> WHAT THE EXERCISE ASKS:
Where does the word "keeps" occur in the data below? Copy each line that holds it.

_ _ _ _ _

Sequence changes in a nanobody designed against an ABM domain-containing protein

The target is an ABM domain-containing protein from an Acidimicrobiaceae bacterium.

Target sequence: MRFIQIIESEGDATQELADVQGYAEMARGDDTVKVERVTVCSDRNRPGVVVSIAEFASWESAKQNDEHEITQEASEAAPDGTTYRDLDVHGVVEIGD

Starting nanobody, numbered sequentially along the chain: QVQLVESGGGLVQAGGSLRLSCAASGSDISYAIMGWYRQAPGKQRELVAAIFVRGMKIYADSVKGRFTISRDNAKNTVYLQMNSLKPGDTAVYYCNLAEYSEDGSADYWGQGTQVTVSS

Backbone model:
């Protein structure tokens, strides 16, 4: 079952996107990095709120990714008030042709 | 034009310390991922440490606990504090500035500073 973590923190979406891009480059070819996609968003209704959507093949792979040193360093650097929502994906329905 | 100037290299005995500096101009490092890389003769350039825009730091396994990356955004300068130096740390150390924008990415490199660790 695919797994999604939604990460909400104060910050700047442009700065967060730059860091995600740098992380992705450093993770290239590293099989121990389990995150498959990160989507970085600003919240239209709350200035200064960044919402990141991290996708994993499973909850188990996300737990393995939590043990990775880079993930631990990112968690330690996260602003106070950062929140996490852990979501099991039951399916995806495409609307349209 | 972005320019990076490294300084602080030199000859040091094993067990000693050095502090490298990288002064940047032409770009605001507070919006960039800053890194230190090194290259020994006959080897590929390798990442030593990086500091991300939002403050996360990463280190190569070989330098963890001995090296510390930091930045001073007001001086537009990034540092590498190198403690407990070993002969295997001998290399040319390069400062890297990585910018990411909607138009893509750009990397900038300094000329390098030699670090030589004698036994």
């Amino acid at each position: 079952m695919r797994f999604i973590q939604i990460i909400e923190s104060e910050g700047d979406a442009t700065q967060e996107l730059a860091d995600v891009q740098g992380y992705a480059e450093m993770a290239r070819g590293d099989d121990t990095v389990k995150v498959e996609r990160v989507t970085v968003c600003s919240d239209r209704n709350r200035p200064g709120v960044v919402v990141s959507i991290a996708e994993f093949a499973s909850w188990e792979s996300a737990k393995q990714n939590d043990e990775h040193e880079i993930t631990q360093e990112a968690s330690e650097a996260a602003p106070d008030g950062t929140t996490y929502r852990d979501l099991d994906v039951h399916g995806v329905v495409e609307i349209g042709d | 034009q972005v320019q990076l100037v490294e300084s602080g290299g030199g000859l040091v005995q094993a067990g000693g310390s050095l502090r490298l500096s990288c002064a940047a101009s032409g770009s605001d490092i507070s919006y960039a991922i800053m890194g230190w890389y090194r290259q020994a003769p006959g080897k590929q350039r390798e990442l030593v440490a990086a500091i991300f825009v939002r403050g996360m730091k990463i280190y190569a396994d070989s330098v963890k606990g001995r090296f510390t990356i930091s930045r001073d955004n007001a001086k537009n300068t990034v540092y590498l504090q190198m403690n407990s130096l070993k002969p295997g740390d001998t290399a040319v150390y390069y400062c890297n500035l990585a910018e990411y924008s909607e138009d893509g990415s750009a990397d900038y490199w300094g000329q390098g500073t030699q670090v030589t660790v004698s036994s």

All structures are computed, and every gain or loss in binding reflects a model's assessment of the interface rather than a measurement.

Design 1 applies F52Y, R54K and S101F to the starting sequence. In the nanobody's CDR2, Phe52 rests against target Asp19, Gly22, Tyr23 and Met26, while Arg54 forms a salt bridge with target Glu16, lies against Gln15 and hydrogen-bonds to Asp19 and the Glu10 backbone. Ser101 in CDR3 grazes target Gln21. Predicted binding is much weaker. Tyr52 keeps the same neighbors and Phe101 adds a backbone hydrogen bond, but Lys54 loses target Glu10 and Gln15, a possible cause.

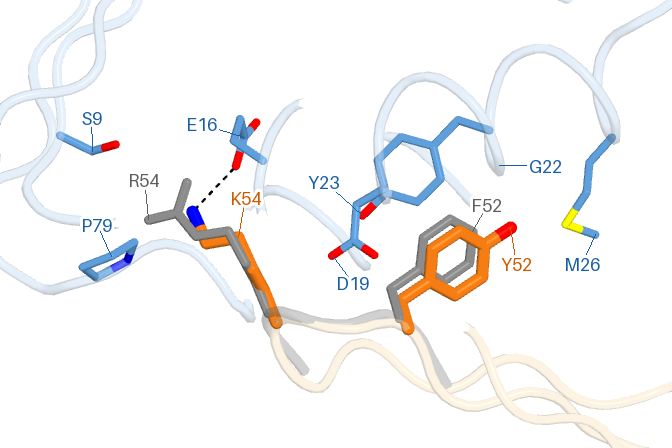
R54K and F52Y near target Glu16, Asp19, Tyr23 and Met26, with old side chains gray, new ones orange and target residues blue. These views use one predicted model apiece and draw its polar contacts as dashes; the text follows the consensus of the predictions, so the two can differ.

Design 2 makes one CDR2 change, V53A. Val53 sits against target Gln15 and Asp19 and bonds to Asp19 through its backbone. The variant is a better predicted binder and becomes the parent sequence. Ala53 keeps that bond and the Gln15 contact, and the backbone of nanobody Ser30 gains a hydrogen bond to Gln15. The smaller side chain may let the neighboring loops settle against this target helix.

_ _ _ _ _

> SOLUTION TO THIS PROBLEM:
Design 1 applies F52Y, R54K and S101F to the starting sequence. In the nanobody's CDR2, Phe52 rests against target Asp19, Gly22, Tyr23 and Met26, while Arg54 forms a salt bridge with target Glu16, lies against Gln15 and hydrogen-bonds to Asp19 and the Glu10 backbone. Ser101 in CDR3 grazes target Gln21. Predicted binding is much weaker. Tyr52 keeps the same neighbors and Phe101 adds a backbone hydrogen bond, but Lys54 loses target Glu10 and Gln15, a possible cause.
Design 2 makes one CDR2 change, V53A. Val53 sits against target Gln15 and Asp19 and bonds to Asp19 through its backbone. The variant is a better predicted binder and becomes the parent sequence. Ala53 keeps that bond and the Gln15 contact, and the backbone of nanobody Ser30 gains a hydrogen bond to Gln15. The smaller side chain may let the neighboring loops settle against this target helix.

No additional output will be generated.